Residing in Kigali and the Northern Province was negatively associated with testing positive to malaria (AOR = 0.63, 95% CI (0.29–1.38) and AOR = 0.38, 95% CI (0.17–0.84), respectively); however, the prevalence of malaria was high in the Southern and Eastern Provinces (AOR = 3.09, 95% CI (1.79–5.45) and AOR = 2.84, 95% CI (1.70–4.83), respectively). This was due in part to the fact that the eastern and southern parts of Rwanda have the lowest elevation in Rwanda. The Northern Province is the coldest part of the country, which can affect the proliferation of the mosquitoes that spread malaria. Additionally, Kigali is the capital of Rwanda and has more health-related infrastructure than any other place; moreover, its inhabitants are literate, and their income levels are higher than elsewhere, which contribute to decreased vulnerability. Household income is a determinant of where to reside. In developing countries, poor households are typically found in rural areas with no electricity and few health facilities, close to wetlands and forests as they depend on agriculture. Such areas tend to favour mosquito proliferation, leading to a risk of malaria transmission.

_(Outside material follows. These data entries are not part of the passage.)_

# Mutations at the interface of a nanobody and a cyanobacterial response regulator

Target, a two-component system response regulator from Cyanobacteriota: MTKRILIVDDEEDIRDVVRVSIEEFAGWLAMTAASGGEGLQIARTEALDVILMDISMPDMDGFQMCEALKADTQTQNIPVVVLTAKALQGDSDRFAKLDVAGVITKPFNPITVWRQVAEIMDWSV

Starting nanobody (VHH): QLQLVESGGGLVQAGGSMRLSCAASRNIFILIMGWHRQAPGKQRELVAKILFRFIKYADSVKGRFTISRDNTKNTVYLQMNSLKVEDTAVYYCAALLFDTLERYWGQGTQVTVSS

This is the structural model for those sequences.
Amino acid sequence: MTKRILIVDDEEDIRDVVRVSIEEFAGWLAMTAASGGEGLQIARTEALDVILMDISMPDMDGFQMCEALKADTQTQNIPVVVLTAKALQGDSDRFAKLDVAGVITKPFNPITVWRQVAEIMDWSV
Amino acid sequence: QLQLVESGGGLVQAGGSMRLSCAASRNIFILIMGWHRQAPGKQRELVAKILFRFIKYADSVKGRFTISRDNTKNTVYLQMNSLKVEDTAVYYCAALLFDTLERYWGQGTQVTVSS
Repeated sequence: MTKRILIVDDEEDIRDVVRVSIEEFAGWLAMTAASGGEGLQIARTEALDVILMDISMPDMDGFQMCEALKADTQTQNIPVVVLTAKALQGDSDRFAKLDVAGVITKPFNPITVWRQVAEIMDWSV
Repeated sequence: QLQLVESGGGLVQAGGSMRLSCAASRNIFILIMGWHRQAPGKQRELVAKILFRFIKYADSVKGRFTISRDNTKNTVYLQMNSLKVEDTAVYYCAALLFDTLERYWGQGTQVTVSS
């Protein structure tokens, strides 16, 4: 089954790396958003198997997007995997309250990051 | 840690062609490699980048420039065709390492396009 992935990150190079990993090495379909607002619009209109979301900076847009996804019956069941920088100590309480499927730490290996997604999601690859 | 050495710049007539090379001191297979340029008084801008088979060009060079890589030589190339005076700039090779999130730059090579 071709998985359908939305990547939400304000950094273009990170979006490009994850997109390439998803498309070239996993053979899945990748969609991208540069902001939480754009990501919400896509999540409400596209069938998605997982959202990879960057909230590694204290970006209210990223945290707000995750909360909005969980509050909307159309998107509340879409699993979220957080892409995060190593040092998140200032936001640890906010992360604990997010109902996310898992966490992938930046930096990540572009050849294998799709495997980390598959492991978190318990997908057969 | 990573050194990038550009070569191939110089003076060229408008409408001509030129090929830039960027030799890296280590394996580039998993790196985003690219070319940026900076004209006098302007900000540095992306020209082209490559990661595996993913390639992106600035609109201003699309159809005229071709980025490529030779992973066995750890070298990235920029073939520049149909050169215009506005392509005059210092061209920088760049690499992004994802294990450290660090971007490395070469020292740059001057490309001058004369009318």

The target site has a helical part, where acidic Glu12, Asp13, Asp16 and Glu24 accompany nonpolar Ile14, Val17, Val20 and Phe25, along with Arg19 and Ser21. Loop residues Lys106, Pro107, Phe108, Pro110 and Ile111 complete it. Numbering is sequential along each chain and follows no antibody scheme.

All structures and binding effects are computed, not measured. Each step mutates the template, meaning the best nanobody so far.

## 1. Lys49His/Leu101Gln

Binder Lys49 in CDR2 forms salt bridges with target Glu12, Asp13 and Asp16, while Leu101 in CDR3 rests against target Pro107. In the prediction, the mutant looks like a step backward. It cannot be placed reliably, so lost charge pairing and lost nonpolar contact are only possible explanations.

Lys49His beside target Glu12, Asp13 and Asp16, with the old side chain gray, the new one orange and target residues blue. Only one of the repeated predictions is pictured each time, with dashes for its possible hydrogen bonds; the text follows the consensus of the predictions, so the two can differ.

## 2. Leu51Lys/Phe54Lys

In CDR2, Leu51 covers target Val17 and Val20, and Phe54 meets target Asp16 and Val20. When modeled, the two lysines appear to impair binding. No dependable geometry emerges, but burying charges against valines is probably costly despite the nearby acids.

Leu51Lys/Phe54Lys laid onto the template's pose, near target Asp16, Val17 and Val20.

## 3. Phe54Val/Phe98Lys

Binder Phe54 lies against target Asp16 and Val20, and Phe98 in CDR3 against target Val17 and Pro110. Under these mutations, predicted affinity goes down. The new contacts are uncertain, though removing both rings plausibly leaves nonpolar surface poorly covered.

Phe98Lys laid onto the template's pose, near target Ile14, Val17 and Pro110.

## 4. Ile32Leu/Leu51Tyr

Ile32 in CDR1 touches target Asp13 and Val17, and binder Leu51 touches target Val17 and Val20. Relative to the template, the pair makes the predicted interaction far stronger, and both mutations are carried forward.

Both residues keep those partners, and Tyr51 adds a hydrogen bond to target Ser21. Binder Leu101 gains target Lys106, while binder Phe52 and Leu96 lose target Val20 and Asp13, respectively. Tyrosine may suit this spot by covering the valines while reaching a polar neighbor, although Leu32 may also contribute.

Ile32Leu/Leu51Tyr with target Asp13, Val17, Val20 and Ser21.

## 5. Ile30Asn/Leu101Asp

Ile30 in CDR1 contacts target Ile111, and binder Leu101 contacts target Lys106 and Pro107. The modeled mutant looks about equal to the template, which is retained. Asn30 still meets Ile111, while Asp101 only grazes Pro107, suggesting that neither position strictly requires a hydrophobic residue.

Education plays a key role in sustainable response to malaria, and the probability of dying from malaria decreases with increasing education level [4]. This study confirmed the role of education in malaria reduction, as the risk of malaria decreased as the level of education increased. However, in this study, type of residence and season were not associated with the prevalence of malaria. This is because trained community health workers are available in rural areas, which tend to have a high proportion of uneducated people, and provide anti-malarials to symptomatic individuals, particularly children < 5 years of age. There were no significant difference between rainy and dry season which may due to the fact that the mean temperatures were similar in both the rainy and the dry seasons (19.67 °C and 19.63 °C, respectively), whereas the precipitation was higher during the rainy season (132.40 versus 94.77 mm) [24].

Limitations and strengths

The 2014–2015 Rwanda Demographic Health Survey was of a cross–sectional design, and so causation cannot be inferred; this precludes drawing firm conclusions as to the directions of any associations. In addition, malaria testing was only performed in women and children < 5 years of age rather than in the entire population; this precludes generalization of the associations to the entire population. The survey was performed during 7 months excluding strong dry months; therefore, there were no information on malaria in Rwanda during marked dry season (June–August). Despite these limitations, this study finding provides insight into the prevalence of malaria and the related factors in Rwanda. The effects of non-use of mosquito nets, altitude, and wealth category on the prevalence of malaria has been revealed. This study finding can be used as a reference for future studies and to support the implementation of policies and programmes that aim to eradicate malaria in Rwanda.

Conclusions

Few studies have assessed the associations of malaria with altitude, season, and non-use of mosquito nets among the general population of Rwanda. This study confirms that altitude, poverty, and non-use of ITNs are associated with malaria prevalence. This reaffirms the importance of taking these factors into account when formulating malaria eradication policies and measures. Longitudinal studies are needed to evaluate the associations of season, and type of residence with the prevalence of malaria, which were non-significant in this study. Future interventions to reduce financial barriers to preventive measures and vulnerability to malaria will reduce the prevalence of malaria. Effective use of ITNs is needed, thus increasing the community resilience on ITNs utilization is needed and areas at low altitudes should be considered when formulating strategies to control and/or eradicate malaria. Finally, the Eastern and Southern Provinces should emphasize malaria-eradication programs, as they are more vulnerable than the other provinces.